▸ **What this task involves**
Among the entries below, find each line with "MNKGMNLPERLKFCLEATIFKKTDEETLDILRKLQTDNTIVSIGKIPVHDFATAALIYLNVISYDENCTENTDYLLEVYTGFKKDYENGTLNL" and show it.

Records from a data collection

+ + + + + + +

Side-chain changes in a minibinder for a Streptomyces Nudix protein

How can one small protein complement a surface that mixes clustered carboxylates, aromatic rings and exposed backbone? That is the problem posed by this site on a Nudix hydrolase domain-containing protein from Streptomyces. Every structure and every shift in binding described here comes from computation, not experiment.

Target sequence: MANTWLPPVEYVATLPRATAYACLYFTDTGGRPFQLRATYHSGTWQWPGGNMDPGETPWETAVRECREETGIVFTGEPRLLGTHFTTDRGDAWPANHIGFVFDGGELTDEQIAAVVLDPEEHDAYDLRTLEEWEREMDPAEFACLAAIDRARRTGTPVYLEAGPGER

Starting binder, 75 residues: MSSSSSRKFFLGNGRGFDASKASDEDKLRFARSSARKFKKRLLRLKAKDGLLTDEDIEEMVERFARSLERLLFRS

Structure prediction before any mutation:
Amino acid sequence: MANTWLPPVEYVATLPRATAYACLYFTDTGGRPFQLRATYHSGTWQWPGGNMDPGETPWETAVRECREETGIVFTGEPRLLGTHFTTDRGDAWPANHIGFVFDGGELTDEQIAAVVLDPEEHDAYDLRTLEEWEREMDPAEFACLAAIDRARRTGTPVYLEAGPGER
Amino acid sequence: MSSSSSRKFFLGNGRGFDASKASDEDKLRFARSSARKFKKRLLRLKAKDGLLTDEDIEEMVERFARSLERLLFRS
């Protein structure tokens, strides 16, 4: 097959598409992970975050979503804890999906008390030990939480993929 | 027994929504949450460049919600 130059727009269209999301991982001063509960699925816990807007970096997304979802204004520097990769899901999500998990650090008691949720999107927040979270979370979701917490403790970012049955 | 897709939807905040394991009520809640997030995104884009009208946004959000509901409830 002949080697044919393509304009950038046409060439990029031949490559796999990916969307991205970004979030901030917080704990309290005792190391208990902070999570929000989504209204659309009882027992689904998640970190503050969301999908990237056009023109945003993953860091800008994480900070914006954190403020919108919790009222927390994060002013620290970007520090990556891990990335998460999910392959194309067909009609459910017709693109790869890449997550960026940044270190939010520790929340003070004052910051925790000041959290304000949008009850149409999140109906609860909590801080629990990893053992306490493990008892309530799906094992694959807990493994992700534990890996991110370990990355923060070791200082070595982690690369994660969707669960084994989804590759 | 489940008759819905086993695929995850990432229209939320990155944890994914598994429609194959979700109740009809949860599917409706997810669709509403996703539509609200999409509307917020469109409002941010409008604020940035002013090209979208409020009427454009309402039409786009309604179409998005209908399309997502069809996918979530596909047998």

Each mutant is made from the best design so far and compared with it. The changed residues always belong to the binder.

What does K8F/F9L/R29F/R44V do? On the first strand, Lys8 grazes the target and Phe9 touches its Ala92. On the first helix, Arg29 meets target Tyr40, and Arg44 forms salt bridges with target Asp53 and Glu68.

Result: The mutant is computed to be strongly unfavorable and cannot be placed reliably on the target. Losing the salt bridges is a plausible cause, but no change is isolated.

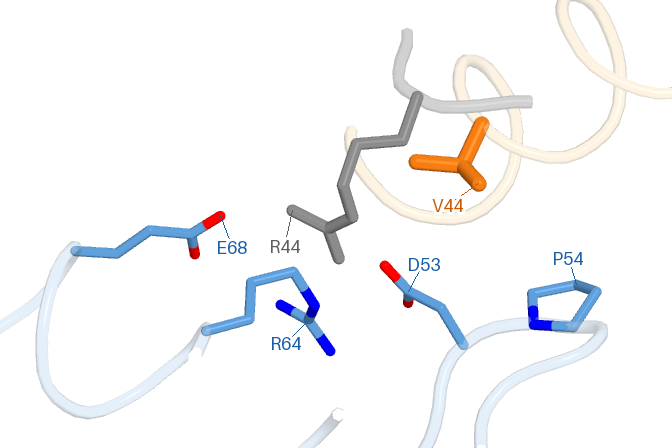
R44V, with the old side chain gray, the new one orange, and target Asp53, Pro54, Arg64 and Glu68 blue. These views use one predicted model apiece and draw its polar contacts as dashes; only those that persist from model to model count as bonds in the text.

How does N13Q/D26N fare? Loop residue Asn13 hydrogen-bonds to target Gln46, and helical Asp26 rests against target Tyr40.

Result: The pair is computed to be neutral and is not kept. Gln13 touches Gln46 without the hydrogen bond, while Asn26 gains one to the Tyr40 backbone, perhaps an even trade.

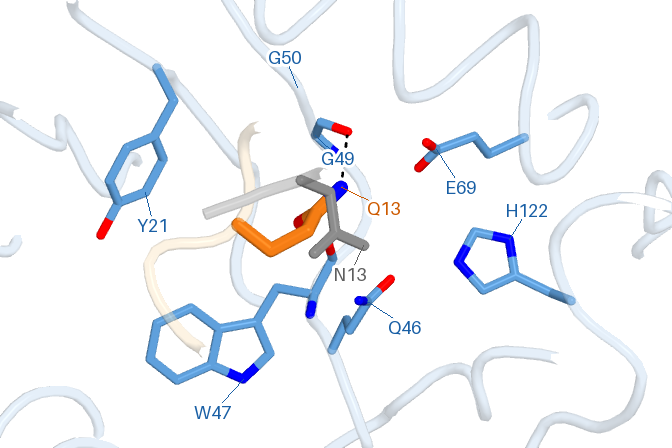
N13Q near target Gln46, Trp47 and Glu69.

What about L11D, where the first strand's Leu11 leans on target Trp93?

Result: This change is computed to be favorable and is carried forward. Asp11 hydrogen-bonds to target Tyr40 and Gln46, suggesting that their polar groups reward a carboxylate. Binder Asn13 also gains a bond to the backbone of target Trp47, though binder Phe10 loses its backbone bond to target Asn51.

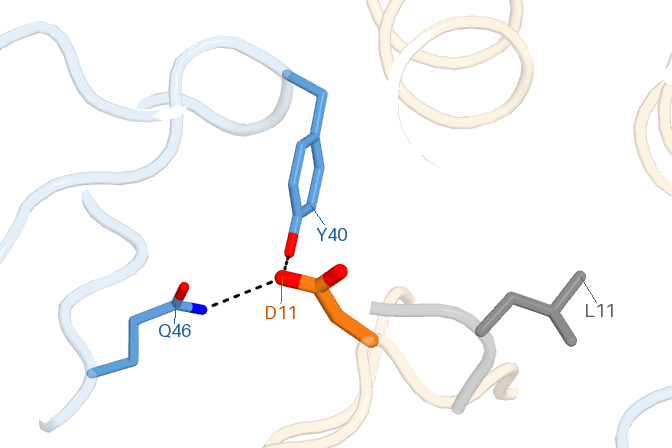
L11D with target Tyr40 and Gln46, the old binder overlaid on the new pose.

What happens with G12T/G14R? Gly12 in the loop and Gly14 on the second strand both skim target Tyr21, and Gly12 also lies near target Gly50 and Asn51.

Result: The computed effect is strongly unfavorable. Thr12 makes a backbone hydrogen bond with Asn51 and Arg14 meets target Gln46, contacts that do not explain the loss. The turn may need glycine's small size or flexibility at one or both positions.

+ + + + + + +

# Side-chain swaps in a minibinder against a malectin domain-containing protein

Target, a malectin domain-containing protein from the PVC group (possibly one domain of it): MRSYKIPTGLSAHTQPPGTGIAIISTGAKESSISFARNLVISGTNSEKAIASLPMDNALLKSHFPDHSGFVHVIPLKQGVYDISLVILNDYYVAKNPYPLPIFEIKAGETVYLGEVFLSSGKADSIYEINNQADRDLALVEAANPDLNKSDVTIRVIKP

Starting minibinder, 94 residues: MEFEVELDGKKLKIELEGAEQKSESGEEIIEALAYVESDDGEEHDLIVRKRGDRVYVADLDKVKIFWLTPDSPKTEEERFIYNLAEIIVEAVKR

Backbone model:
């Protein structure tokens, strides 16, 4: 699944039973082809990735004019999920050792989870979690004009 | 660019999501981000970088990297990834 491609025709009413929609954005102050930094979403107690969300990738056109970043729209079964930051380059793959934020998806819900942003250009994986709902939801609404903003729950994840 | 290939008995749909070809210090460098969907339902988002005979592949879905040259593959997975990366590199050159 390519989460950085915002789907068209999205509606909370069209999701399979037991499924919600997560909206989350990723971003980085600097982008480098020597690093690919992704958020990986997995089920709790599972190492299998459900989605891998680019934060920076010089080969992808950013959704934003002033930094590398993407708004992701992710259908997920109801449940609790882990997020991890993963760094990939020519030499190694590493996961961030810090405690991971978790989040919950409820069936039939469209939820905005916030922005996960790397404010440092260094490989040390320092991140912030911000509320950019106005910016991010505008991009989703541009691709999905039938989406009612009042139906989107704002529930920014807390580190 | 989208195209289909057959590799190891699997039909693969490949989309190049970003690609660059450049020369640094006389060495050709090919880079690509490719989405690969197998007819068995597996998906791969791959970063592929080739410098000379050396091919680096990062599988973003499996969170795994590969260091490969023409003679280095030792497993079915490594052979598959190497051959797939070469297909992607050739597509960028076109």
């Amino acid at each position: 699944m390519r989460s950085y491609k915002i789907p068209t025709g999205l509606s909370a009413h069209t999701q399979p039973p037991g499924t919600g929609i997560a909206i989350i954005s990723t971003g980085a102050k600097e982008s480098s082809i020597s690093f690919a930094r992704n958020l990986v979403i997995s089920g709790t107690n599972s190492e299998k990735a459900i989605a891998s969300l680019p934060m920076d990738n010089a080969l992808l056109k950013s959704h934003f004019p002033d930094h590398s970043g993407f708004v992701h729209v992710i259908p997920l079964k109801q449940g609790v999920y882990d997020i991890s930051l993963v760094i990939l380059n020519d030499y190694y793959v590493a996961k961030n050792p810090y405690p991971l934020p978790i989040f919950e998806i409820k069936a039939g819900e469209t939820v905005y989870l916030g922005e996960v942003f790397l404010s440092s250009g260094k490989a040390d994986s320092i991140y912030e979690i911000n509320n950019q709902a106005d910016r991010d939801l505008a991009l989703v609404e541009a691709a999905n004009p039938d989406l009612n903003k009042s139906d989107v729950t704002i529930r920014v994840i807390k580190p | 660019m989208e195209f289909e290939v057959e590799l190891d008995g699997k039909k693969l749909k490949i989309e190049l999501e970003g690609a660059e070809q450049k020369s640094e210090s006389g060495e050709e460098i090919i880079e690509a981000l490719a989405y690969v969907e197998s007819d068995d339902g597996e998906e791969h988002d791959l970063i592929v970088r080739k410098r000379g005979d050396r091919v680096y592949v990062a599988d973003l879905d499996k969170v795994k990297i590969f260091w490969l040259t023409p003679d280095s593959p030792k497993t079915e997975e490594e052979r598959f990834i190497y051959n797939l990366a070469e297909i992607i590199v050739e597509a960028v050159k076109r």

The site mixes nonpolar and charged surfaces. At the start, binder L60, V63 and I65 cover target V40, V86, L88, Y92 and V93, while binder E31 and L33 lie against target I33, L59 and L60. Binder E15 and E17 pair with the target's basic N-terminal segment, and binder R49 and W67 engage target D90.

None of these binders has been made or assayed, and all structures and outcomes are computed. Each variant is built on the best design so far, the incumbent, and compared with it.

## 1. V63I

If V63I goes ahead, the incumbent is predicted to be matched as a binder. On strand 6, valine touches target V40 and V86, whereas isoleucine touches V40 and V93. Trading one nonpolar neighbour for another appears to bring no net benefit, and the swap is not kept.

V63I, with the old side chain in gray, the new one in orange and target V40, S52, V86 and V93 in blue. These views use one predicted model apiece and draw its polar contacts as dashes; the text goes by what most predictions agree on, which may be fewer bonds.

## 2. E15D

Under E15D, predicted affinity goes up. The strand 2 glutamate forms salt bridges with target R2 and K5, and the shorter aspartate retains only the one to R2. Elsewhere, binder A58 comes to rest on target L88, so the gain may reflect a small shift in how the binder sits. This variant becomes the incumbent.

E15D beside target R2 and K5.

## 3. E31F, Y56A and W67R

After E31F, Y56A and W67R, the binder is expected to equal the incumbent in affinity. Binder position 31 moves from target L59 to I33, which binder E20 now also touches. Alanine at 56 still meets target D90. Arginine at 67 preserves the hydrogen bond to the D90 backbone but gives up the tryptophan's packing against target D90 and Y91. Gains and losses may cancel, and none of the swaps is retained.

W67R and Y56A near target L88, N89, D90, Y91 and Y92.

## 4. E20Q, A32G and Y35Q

+ + + + + + +

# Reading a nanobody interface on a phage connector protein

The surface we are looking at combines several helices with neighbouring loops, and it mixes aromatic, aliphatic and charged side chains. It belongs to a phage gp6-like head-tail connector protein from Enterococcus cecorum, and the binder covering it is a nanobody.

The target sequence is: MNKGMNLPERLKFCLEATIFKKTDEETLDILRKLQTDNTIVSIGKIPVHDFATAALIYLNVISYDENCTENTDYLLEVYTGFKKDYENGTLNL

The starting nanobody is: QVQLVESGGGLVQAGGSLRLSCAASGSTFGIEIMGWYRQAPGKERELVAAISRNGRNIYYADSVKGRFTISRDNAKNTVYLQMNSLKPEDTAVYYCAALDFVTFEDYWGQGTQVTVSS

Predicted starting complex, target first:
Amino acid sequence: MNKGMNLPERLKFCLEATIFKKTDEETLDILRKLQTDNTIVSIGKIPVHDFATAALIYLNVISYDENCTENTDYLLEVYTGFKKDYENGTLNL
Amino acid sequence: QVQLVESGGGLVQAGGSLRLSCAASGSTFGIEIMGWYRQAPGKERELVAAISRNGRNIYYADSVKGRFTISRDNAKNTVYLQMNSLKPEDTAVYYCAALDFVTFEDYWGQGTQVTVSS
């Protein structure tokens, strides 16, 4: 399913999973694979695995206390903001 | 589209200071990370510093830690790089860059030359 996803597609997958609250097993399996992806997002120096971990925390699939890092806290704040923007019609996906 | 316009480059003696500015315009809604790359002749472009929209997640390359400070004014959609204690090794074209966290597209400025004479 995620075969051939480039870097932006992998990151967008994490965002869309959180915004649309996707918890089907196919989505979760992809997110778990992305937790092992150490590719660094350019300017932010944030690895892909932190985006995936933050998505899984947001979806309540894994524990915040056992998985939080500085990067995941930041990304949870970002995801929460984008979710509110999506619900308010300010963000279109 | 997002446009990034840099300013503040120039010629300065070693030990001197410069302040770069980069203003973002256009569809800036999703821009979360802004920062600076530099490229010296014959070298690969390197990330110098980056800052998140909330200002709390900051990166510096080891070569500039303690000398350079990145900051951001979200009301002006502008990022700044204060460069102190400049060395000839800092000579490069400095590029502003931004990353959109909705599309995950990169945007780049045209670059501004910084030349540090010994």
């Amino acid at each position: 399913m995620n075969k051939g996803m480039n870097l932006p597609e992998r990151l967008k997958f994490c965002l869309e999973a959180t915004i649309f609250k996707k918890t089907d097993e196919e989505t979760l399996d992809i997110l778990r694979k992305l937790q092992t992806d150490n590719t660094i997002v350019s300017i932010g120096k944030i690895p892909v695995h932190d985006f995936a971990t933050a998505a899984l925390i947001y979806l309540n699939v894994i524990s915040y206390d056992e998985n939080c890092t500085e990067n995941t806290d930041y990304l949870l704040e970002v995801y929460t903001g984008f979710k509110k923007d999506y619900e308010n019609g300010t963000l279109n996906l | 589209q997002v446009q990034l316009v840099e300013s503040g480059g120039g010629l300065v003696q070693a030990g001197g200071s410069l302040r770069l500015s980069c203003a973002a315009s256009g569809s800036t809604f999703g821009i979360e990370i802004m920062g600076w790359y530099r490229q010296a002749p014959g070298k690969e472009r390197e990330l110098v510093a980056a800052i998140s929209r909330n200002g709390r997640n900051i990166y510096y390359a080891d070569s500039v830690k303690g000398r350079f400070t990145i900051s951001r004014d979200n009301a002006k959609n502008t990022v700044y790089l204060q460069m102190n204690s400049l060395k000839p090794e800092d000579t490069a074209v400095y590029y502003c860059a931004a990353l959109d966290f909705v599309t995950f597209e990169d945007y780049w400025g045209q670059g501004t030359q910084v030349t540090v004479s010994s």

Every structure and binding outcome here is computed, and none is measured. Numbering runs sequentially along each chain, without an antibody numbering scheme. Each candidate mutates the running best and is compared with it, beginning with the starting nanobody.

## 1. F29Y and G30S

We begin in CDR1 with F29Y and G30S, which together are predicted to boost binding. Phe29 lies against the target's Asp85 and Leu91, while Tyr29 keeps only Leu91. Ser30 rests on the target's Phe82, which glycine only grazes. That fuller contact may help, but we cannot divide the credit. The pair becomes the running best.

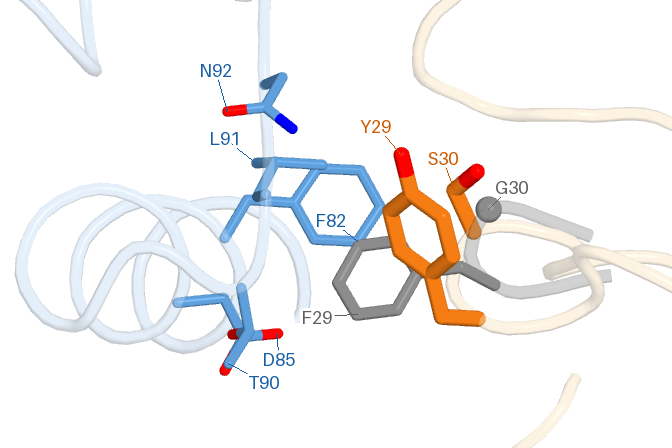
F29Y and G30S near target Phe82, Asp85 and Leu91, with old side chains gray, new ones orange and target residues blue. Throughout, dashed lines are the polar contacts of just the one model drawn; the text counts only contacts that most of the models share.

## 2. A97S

+ + + + + + +

▸ **Your response**
The target sequence is: MNKGMNLPERLKFCLEATIFKKTDEETLDILRKLQTDNTIVSIGKIPVHDFATAALIYLNVISYDENCTENTDYLLEVYTGFKKDYENGTLNL
Amino acid sequence: MNKGMNLPERLKFCLEATIFKKTDEETLDILRKLQTDNTIVSIGKIPVHDFATAALIYLNVISYDENCTENTDYLLEVYTGFKKDYENGTLNL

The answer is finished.